Sex, swords and dragons: TV plunders Dark Ages for next heroic hit

Bastard
A scene from the TV drama The Bastard Executioner. Photograph: Observer

Move over Thomas Cromwell and Henry VIII: the heroes of this season’s historical television are more likely to be sword-wielding warriors from the Dark Ages battling the occasional dragon.

The runaway success of HBO’s Game of Thrones – as well as the BBC’s Wolf Hall and Showtime’s hit series The Tudors – is encouraging the BBC and ITV to look back even further in British history for a lavish new set of dramas starring heroic but flawed heroes alongside plenty of gore and pillage.

October sees the start of The Last Kingdom on BBC2, produced by the makers of Downton Abbey. It’s a battle-packed ninth-century story of struggles between the Anglo-Saxons and Danes, with Alfred the Great saving Wessex and, ultimately, English society. “It caught my imagination,” said the executive producer, Gareth Neame of Carnival Films.

ITV, meanwhile, is completing Beowulf: Return to the Shieldlands, showing in January, a 13-part epic loosely based on the Anglo-Saxon poem – elegantly translated into modern English in 2000 by Seamus Heaney – complete with computer-generated dragons and monsters, including Grendel and his mother. Tim Haines, ITV drama creative director and executive producer, said: “I think it is another type of period drama. It has become a form of adult escapism.”

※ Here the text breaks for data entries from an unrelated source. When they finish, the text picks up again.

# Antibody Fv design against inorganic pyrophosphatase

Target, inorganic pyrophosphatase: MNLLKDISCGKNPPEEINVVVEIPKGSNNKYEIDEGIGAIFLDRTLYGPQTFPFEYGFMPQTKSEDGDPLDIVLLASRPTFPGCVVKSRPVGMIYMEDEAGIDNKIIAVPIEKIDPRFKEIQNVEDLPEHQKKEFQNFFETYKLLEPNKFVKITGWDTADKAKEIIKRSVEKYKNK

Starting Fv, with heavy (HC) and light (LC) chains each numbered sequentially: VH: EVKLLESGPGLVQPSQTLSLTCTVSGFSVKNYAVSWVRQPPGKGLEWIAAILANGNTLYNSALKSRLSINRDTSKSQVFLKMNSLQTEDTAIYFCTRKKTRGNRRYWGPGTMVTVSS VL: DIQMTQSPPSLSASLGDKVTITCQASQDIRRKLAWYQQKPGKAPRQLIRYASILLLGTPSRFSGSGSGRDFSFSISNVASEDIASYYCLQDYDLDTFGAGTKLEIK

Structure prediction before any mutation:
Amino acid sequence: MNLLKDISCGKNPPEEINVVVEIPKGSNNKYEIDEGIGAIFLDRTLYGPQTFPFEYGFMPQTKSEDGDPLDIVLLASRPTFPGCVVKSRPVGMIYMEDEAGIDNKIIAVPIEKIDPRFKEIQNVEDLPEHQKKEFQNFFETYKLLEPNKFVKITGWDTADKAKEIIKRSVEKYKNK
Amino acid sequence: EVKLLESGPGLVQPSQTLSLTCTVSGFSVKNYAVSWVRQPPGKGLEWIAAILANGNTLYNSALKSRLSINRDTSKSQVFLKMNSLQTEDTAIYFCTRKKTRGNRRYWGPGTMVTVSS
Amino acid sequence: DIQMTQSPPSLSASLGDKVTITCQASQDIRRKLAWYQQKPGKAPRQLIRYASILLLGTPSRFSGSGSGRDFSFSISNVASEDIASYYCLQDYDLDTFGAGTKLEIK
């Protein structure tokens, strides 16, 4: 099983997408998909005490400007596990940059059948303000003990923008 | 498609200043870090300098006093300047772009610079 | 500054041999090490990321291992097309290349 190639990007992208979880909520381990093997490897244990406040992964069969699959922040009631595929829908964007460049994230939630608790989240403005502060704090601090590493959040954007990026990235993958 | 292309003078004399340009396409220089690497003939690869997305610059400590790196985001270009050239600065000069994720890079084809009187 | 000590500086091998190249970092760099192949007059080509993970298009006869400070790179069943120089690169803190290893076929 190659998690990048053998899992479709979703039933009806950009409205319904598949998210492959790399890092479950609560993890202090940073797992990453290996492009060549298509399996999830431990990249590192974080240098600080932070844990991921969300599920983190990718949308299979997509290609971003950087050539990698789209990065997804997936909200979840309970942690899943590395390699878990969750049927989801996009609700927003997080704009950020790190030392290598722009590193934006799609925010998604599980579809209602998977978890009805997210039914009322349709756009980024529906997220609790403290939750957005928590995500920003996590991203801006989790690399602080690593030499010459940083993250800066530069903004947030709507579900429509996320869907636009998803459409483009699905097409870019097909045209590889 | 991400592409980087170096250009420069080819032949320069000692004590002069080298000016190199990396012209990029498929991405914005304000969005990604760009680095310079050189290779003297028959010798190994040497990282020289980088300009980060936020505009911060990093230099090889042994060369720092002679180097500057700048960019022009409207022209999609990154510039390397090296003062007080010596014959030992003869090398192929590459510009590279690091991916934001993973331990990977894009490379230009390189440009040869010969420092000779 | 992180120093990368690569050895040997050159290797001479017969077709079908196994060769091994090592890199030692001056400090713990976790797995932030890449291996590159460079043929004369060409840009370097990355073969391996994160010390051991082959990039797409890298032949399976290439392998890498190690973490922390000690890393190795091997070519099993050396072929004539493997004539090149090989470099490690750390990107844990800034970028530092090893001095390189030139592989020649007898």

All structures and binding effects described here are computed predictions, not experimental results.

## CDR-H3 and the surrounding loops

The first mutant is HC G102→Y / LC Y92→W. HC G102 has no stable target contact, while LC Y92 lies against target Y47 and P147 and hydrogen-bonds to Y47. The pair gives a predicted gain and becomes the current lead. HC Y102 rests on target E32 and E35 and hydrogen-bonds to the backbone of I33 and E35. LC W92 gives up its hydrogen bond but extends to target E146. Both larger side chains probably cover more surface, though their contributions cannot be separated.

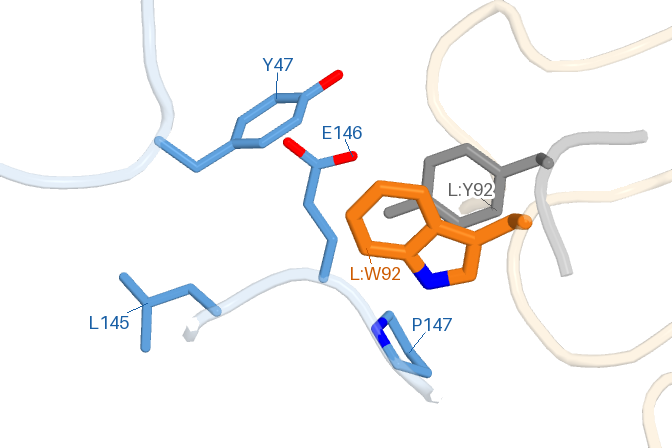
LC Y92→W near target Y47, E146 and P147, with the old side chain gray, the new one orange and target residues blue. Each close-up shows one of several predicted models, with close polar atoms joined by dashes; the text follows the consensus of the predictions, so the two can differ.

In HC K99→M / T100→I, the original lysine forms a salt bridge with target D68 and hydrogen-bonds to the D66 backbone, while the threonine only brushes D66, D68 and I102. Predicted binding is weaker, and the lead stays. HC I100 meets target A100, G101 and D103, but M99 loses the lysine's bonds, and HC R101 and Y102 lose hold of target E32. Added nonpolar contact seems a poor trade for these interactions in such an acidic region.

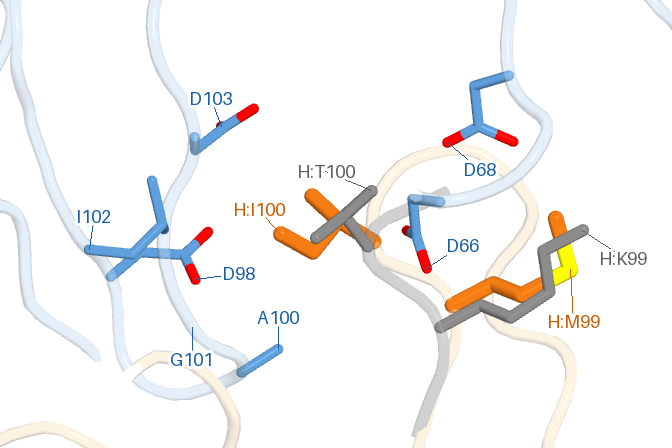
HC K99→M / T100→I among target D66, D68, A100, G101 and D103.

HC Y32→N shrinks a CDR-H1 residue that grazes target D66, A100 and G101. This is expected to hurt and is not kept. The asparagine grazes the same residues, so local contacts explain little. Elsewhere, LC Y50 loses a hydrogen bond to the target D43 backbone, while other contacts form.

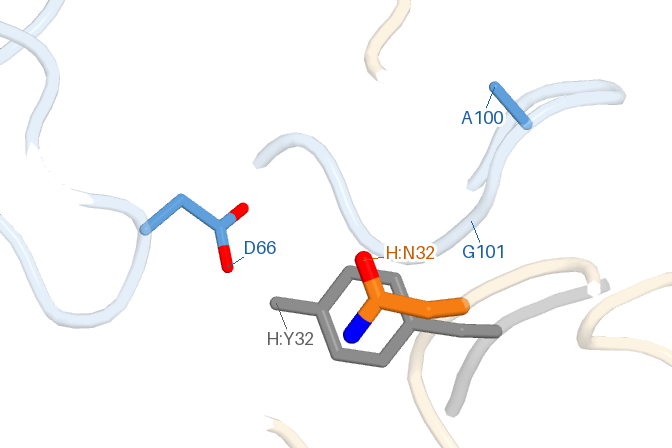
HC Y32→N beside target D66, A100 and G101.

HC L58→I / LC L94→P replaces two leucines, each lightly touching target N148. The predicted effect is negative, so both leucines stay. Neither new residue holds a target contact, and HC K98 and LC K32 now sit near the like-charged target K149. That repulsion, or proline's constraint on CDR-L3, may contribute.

It doesn’t stop there. American cable broadcaster FX Networks, known for spicy drama, is filming The Bastard Executioner, a grim 14th-century tale of rebellion by the Marcher earls who guarded the Anglo-Welsh border. Some see it as a Welsh version of Braveheart, and an opening line declares: “There’s nothing more dangerous than a Welshman who has nothing to lose.” Locations include Caerphilly castle and Snowdon.

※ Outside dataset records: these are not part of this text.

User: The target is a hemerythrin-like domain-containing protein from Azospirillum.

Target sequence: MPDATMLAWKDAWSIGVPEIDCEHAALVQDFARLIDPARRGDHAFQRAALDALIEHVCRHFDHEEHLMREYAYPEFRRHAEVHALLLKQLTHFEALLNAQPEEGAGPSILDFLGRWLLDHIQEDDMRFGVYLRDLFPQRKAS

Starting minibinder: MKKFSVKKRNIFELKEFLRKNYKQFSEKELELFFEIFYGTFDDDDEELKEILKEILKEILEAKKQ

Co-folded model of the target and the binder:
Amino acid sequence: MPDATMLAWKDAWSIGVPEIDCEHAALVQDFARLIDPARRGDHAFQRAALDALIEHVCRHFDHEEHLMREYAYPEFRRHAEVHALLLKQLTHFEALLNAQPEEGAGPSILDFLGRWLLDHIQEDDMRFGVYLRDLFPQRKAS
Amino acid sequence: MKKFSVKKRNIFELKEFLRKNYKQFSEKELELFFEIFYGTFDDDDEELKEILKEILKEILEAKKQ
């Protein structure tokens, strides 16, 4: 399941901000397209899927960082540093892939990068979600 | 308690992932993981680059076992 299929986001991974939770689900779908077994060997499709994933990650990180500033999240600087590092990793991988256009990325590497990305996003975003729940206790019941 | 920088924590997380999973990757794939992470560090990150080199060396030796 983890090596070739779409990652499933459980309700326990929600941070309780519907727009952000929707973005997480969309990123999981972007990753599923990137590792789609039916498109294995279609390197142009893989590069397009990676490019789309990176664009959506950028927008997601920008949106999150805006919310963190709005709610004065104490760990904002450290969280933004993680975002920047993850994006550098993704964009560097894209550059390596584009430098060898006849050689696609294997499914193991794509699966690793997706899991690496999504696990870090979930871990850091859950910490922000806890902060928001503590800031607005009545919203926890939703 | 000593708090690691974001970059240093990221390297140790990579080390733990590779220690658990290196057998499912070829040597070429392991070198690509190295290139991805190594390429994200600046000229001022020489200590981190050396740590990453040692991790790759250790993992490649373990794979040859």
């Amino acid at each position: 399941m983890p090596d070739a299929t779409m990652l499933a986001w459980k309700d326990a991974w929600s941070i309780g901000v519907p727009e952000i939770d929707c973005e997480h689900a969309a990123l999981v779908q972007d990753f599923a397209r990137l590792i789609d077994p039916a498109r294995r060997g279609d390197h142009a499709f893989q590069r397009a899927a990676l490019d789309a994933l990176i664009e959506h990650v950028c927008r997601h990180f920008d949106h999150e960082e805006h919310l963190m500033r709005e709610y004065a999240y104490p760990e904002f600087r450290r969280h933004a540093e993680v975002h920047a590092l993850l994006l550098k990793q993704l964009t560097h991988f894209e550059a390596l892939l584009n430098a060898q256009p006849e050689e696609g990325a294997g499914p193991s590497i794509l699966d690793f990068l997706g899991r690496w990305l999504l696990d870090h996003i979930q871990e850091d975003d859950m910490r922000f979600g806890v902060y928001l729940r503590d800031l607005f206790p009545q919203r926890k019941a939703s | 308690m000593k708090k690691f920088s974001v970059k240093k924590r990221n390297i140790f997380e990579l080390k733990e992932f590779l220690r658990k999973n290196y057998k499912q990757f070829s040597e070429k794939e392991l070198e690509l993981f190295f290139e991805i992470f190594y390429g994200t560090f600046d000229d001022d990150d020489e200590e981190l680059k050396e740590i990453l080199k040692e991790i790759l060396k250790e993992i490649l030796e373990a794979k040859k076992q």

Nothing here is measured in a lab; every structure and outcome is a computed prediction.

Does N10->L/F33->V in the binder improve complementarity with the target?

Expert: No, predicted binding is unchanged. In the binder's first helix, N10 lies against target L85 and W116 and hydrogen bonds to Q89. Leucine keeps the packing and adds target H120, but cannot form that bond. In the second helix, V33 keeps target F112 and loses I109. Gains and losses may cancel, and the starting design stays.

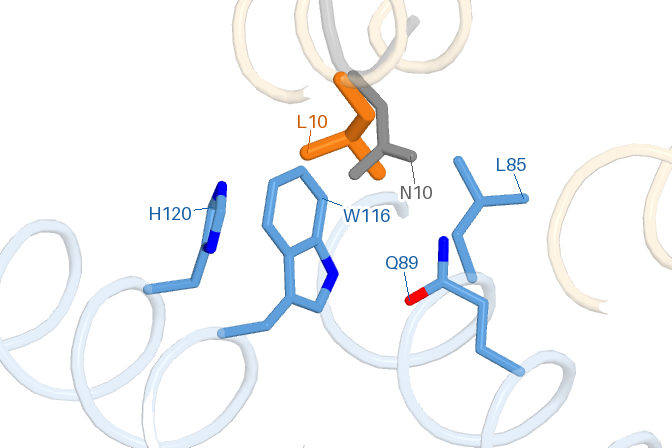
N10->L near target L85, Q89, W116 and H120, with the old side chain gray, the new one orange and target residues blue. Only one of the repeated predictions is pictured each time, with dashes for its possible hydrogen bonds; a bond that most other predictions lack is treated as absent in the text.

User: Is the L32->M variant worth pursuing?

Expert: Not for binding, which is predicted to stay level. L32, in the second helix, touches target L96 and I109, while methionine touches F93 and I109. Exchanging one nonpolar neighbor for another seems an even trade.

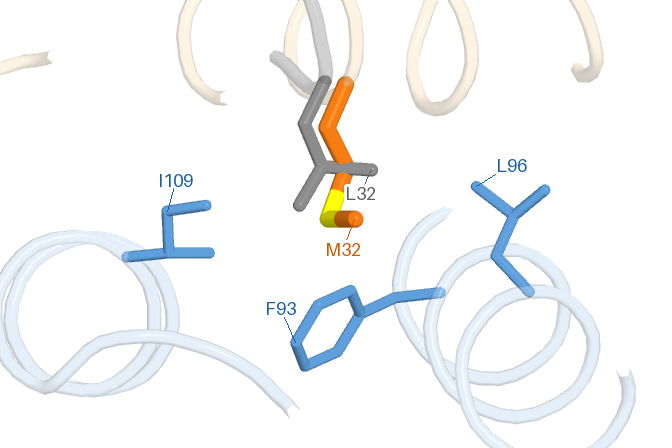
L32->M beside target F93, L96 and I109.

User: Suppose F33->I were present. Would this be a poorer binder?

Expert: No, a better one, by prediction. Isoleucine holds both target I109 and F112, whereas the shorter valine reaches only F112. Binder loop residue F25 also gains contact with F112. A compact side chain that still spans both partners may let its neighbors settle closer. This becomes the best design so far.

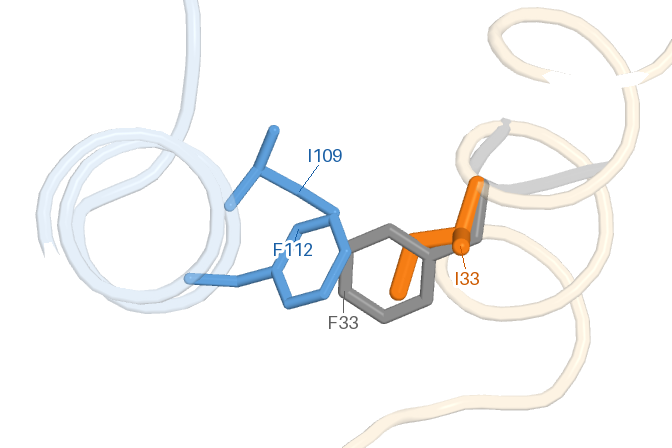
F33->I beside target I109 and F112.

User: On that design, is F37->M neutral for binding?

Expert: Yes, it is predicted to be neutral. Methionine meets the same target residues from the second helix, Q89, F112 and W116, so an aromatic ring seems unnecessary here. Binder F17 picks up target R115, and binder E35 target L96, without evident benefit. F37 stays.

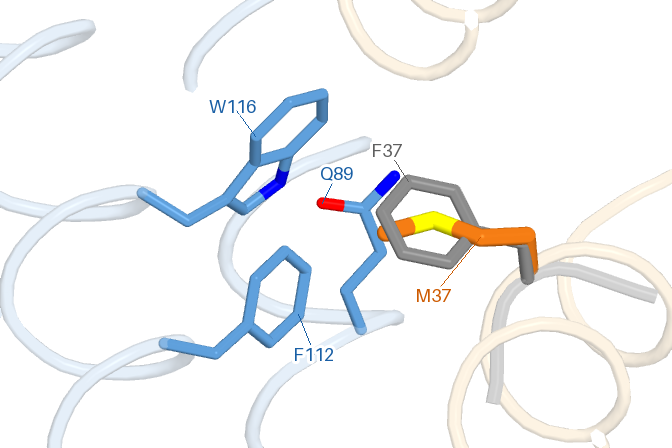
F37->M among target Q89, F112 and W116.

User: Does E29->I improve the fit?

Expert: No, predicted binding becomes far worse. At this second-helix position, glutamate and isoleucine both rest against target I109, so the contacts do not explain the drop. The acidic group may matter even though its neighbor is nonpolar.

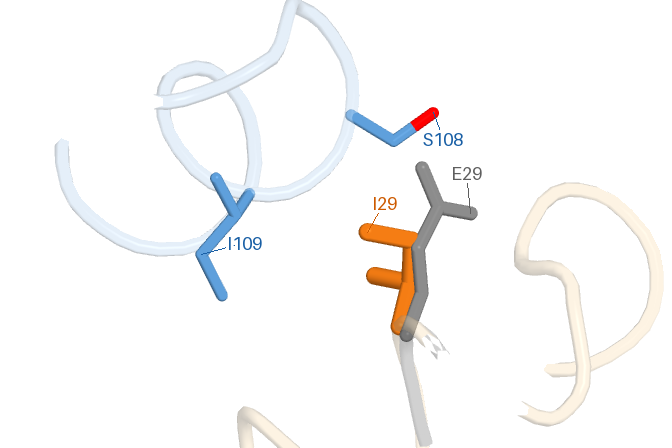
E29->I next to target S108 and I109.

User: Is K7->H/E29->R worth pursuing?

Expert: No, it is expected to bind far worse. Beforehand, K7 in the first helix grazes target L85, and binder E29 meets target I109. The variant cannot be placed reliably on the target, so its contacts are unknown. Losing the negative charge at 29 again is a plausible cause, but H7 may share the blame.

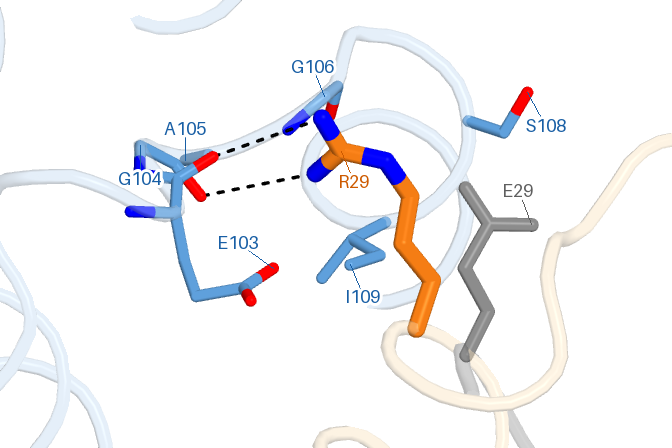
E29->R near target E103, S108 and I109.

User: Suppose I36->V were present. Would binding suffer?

The Last Kingdom’s £10m, eight-part adaptation for BBC2 and BBC America – it begins there on 10 October – is faithfully based on the first of eight Warrior Chronicles/Saxon Stories by novelist Bernard Cornwell published in 2004. Cornwell is the author of the Richard Sharpe novels set during the Napoleonic wars, which were turned into a TV drama series starring Sean Bean.

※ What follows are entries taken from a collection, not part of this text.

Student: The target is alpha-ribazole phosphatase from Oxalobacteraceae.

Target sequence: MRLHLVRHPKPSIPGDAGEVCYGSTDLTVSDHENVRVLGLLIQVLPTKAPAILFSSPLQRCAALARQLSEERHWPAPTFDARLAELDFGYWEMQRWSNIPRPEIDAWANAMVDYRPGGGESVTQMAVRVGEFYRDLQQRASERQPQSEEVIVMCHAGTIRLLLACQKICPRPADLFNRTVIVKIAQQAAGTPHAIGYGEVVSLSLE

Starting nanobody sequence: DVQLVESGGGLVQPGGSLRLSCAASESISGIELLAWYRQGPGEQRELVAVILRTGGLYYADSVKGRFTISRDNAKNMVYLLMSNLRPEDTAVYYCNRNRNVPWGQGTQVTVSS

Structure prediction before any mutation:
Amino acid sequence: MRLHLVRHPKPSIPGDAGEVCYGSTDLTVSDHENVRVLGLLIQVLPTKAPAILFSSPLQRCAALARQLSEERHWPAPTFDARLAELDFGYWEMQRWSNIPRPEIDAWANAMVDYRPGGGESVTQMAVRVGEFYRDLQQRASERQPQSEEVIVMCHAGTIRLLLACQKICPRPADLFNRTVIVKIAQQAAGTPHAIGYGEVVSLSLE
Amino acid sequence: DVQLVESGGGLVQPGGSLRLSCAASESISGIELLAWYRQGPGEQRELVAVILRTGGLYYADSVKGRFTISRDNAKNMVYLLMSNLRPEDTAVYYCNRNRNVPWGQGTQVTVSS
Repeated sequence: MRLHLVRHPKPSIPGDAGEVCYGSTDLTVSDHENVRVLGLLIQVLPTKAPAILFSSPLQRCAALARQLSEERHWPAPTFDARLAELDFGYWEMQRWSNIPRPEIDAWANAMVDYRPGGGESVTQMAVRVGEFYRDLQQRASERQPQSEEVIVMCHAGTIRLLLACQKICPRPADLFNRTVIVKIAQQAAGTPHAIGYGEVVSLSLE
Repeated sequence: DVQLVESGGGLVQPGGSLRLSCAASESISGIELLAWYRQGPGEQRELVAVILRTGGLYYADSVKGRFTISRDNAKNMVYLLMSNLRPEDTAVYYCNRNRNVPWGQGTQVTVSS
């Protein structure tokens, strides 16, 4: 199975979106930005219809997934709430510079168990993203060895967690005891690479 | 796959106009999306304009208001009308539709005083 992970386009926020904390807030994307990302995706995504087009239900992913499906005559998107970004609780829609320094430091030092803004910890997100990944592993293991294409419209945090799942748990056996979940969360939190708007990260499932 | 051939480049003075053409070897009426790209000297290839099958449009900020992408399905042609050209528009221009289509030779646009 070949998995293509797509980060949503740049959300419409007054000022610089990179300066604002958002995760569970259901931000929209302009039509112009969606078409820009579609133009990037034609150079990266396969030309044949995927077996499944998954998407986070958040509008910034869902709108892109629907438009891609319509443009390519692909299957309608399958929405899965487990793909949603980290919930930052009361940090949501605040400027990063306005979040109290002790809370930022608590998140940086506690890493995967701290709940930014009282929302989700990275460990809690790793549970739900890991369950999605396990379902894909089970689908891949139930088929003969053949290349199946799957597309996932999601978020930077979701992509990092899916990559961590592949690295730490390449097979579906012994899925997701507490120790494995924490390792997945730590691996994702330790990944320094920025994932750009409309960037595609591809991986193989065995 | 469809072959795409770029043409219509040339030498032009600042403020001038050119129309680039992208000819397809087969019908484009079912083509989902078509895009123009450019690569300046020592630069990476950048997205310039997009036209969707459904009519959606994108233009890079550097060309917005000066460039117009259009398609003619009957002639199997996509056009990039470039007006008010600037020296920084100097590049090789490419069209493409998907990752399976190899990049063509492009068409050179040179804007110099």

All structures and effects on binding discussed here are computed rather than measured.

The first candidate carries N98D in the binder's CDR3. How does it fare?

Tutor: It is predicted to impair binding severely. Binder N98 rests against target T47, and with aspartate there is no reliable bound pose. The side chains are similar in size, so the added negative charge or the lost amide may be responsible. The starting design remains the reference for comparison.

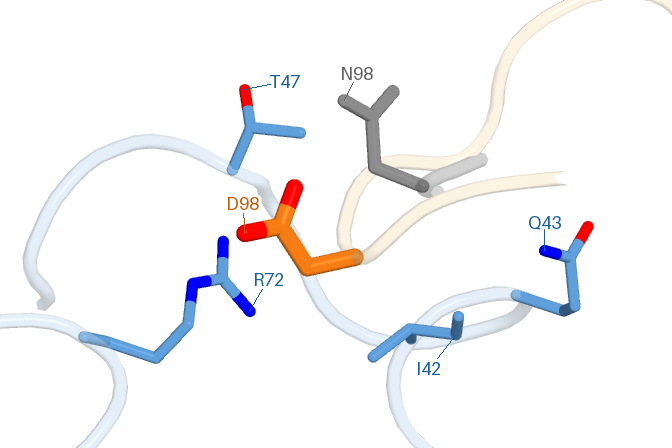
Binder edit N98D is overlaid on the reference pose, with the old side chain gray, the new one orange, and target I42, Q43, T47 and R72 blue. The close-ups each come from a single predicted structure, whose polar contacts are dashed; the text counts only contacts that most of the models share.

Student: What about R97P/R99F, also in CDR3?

The Last Kingdom centres on the fictional Uhtred, a Northumbrian Saxon nobleman’s son of Bebbanburg (Bamburgh Castle), who is orphaned, raised by a Danish warlord, becomes the leading warrior of Wessex, but retains a dubious view of King Alfred. Neame said: “King Alfred the Great, the formation of England: it’s a story never seen in drama, only perhaps as a BBC4-style dry history … There is a lot of action, battle scenes, hand-to-hand fighting, romance and sex. But there is also a big political dimension. Alfred is Christian, a country – England – is being created.”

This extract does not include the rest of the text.